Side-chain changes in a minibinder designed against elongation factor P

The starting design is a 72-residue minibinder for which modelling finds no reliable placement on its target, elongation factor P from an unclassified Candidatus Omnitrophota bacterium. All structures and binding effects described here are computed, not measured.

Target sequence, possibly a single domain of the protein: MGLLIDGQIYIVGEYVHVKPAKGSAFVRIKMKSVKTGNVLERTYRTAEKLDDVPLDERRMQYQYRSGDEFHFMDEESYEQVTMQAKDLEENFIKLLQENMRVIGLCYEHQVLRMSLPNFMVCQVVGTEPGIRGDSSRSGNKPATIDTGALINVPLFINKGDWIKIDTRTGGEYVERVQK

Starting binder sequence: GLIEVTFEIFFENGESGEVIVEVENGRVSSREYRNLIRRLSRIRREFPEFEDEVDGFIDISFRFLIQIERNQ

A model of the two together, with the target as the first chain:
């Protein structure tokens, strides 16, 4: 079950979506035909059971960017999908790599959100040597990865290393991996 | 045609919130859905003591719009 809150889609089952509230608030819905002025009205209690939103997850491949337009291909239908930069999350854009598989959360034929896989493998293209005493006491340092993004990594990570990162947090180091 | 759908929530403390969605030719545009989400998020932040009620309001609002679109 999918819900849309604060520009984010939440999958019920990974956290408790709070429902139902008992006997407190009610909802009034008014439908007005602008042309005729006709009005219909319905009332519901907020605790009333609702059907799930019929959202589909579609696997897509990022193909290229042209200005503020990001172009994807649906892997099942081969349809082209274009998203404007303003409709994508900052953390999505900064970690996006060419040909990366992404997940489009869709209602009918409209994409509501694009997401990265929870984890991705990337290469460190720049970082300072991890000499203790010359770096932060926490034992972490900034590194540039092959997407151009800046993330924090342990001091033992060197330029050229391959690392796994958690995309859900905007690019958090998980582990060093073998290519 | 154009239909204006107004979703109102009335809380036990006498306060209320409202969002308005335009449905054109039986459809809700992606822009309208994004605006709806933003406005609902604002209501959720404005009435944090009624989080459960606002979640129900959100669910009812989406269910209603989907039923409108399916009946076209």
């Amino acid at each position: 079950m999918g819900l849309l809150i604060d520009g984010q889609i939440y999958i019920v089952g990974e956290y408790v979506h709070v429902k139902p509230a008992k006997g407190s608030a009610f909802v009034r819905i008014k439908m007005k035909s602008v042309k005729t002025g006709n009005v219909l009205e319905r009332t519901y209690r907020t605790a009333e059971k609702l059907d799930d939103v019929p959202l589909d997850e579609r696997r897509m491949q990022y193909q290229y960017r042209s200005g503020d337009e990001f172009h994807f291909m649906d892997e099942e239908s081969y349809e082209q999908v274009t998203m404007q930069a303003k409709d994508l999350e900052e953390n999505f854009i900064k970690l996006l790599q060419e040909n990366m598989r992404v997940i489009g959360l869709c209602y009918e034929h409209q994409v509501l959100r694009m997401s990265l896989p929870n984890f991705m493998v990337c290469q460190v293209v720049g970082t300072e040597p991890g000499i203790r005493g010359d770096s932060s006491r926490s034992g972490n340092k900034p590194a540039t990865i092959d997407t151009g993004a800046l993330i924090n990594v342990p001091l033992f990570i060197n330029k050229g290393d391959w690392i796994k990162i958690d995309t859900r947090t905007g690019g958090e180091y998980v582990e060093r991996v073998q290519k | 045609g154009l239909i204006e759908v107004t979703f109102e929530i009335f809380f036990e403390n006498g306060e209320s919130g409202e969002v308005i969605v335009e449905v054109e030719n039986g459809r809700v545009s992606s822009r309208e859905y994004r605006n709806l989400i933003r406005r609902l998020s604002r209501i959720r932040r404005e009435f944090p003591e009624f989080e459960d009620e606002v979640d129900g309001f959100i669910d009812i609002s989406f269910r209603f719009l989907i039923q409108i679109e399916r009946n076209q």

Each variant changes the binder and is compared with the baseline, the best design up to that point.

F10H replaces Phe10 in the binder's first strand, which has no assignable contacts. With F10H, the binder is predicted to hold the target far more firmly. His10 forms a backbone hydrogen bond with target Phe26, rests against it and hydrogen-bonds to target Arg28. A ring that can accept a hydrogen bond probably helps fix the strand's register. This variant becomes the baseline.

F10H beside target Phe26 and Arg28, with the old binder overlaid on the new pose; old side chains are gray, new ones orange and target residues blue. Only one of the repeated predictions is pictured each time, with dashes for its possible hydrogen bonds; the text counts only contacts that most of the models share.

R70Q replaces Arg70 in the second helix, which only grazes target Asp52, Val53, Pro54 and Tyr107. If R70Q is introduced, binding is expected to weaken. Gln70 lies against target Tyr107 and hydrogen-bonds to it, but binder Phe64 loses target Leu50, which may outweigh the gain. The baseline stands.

==

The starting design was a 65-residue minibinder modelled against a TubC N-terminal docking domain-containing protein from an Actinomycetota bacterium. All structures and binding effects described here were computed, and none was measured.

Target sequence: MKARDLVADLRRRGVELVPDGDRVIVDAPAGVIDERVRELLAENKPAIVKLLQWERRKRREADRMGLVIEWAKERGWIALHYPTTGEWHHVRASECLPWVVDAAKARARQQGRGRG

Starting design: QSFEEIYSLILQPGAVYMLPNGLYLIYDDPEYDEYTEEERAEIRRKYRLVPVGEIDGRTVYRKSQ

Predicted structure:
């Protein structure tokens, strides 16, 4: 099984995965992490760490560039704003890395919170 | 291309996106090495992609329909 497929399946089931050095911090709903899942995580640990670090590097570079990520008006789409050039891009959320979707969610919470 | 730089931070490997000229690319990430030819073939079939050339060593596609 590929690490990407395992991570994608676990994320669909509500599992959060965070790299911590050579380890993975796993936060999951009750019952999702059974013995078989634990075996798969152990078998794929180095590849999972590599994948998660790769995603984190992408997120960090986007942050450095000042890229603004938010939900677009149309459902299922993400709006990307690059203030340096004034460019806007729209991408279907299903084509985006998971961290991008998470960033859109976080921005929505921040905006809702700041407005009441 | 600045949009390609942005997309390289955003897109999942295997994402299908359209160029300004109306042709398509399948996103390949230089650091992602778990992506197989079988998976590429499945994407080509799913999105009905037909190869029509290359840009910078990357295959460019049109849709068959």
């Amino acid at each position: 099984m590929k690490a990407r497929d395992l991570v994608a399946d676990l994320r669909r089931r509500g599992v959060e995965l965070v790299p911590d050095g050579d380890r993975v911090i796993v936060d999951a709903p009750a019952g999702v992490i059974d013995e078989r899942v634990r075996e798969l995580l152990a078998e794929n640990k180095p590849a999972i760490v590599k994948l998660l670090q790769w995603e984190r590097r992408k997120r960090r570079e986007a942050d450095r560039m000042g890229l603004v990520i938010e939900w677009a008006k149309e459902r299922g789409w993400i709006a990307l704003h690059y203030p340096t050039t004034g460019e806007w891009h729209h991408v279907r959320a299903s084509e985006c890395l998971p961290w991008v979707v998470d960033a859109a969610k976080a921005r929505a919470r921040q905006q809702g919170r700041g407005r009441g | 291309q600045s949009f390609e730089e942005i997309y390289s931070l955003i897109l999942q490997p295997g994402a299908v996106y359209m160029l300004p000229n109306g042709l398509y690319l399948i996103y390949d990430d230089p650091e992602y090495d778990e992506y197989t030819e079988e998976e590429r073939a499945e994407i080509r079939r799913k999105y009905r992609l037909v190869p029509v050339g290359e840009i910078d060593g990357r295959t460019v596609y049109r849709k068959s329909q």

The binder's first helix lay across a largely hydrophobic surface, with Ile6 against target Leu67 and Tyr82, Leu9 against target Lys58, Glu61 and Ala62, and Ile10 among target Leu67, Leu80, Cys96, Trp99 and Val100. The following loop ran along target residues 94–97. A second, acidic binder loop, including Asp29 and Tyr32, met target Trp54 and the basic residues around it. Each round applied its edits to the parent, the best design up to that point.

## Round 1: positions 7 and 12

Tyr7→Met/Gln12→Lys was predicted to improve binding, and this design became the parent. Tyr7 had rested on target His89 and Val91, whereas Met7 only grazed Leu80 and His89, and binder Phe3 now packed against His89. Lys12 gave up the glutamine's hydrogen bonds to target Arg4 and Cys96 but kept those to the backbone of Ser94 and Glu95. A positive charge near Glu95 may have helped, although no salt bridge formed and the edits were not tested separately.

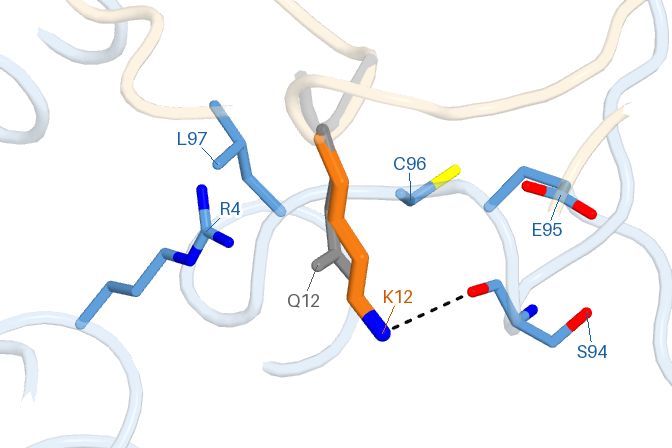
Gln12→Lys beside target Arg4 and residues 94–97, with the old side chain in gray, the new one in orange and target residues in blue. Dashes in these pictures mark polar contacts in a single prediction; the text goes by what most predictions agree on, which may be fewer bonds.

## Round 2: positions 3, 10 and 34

...

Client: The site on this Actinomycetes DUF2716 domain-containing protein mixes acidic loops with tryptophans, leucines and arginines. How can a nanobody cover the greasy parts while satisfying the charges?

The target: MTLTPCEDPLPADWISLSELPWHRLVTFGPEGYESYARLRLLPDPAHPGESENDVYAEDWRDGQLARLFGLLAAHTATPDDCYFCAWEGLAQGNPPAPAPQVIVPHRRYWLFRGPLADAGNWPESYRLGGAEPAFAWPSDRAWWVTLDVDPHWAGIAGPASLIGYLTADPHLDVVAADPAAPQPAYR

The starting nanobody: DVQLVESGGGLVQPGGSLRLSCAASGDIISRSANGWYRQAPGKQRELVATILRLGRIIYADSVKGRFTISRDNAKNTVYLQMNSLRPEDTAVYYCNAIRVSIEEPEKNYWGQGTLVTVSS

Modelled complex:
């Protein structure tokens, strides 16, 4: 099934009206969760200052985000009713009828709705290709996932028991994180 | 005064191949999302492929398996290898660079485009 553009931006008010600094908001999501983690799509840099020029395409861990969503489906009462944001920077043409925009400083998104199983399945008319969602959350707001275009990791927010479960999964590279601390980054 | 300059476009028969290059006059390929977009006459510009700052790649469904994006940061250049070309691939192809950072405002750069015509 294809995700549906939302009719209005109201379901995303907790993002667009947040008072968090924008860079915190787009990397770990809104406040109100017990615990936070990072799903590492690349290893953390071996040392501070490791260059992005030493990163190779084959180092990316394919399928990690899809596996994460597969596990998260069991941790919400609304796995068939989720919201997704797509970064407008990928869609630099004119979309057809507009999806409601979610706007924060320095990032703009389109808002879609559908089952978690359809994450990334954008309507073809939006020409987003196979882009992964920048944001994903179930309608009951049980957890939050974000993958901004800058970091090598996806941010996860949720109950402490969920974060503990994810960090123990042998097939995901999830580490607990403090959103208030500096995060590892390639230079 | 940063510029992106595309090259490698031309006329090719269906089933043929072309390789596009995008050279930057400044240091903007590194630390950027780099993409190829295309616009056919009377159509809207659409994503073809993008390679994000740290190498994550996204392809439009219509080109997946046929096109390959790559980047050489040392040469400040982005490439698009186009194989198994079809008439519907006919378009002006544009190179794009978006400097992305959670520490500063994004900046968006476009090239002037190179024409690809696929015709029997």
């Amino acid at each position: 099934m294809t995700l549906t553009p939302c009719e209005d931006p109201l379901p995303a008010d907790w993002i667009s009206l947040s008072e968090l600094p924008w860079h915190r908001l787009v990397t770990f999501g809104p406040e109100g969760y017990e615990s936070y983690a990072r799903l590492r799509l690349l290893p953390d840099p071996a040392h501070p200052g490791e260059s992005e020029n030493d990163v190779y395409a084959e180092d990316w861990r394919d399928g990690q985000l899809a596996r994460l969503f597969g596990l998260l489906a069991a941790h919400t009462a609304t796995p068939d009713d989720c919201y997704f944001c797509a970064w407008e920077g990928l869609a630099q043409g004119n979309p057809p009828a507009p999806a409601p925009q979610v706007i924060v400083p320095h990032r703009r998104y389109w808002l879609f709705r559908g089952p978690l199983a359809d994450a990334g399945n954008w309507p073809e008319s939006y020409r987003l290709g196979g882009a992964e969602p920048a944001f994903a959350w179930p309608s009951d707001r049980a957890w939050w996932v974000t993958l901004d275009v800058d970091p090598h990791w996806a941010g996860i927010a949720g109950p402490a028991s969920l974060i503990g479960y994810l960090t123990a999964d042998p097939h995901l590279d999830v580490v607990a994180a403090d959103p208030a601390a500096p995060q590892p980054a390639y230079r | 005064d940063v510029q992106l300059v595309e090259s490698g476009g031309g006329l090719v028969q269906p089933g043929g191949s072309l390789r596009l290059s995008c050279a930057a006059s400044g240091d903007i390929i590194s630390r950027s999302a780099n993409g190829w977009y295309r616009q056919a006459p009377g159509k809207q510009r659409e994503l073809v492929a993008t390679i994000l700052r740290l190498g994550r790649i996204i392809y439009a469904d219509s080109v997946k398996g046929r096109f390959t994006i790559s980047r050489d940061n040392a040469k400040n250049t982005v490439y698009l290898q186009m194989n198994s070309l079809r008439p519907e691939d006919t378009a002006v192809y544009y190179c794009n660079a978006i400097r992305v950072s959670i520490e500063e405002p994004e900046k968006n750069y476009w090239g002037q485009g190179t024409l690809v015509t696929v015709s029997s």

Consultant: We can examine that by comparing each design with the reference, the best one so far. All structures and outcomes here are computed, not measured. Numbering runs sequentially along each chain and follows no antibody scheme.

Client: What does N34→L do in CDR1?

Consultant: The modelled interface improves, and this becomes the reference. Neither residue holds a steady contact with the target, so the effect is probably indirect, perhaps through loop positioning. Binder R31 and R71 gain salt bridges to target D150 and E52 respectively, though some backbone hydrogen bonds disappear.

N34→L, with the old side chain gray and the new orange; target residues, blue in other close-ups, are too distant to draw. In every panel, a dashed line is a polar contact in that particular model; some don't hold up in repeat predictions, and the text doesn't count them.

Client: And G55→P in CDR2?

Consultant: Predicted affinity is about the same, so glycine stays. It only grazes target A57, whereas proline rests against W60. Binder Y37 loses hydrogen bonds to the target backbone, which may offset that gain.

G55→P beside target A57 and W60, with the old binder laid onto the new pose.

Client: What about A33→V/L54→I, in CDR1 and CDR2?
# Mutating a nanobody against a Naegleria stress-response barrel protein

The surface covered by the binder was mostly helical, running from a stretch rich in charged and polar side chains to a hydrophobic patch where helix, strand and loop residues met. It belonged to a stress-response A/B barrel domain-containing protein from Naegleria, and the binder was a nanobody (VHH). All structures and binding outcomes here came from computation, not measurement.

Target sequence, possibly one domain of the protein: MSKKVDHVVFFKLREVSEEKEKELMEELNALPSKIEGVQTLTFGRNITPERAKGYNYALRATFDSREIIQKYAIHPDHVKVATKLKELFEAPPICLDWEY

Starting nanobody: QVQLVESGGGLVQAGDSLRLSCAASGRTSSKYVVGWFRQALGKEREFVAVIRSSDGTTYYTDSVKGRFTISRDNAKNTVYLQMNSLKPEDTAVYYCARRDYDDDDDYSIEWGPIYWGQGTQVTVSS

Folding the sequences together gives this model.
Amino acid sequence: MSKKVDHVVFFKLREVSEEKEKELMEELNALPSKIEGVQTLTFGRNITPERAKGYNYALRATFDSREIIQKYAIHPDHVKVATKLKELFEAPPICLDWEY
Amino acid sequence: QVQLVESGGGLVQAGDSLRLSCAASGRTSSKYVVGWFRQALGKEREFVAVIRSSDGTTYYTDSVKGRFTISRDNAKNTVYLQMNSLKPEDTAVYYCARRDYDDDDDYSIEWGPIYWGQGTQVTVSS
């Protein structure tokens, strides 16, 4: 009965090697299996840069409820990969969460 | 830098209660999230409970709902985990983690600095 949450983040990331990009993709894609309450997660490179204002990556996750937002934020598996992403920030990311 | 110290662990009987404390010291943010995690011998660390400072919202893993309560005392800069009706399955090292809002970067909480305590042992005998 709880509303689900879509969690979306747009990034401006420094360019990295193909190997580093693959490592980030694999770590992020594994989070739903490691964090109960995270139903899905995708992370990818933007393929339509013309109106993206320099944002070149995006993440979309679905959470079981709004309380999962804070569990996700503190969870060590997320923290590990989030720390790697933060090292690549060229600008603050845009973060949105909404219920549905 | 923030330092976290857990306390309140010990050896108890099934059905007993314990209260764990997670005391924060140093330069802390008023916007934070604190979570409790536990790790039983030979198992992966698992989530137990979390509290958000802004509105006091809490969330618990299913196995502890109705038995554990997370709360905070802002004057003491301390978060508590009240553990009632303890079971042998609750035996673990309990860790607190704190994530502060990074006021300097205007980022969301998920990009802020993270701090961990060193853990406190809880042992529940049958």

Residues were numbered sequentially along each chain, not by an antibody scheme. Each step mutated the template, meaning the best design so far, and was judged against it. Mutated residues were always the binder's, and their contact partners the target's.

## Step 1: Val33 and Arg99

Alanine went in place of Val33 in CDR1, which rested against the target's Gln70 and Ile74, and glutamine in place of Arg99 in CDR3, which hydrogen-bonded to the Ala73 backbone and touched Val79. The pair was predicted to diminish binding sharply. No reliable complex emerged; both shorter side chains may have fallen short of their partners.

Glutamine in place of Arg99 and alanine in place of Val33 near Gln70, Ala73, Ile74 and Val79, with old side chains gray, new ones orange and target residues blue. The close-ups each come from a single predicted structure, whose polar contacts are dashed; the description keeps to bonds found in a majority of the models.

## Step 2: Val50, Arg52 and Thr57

• Problem to solve:
Word for word, restate the lines of the listing above starting at the line with "Side-chain changes in" and ending at the line with "A model of the", and nothing outside them.

• Output for this exercise:
Side-chain changes in a minibinder designed against elongation factor P

The starting design is a 72-residue minibinder for which modelling finds no reliable placement on its target, elongation factor P from an unclassified Candidatus Omnitrophota bacterium. All structures and binding effects described here are computed, not measured.

Target sequence, possibly a single domain of the protein: MGLLIDGQIYIVGEYVHVKPAKGSAFVRIKMKSVKTGNVLERTYRTAEKLDDVPLDERRMQYQYRSGDEFHFMDEESYEQVTMQAKDLEENFIKLLQENMRVIGLCYEHQVLRMSLPNFMVCQVVGTEPGIRGDSSRSGNKPATIDTGALINVPLFINKGDWIKIDTRTGGEYVERVQK

Starting binder sequence: GLIEVTFEIFFENGESGEVIVEVENGRVSSREYRNLIRRLSRIRREFPEFEDEVDGFIDISFRFLIQIERNQ

A model of the two together, with the target as the first chain:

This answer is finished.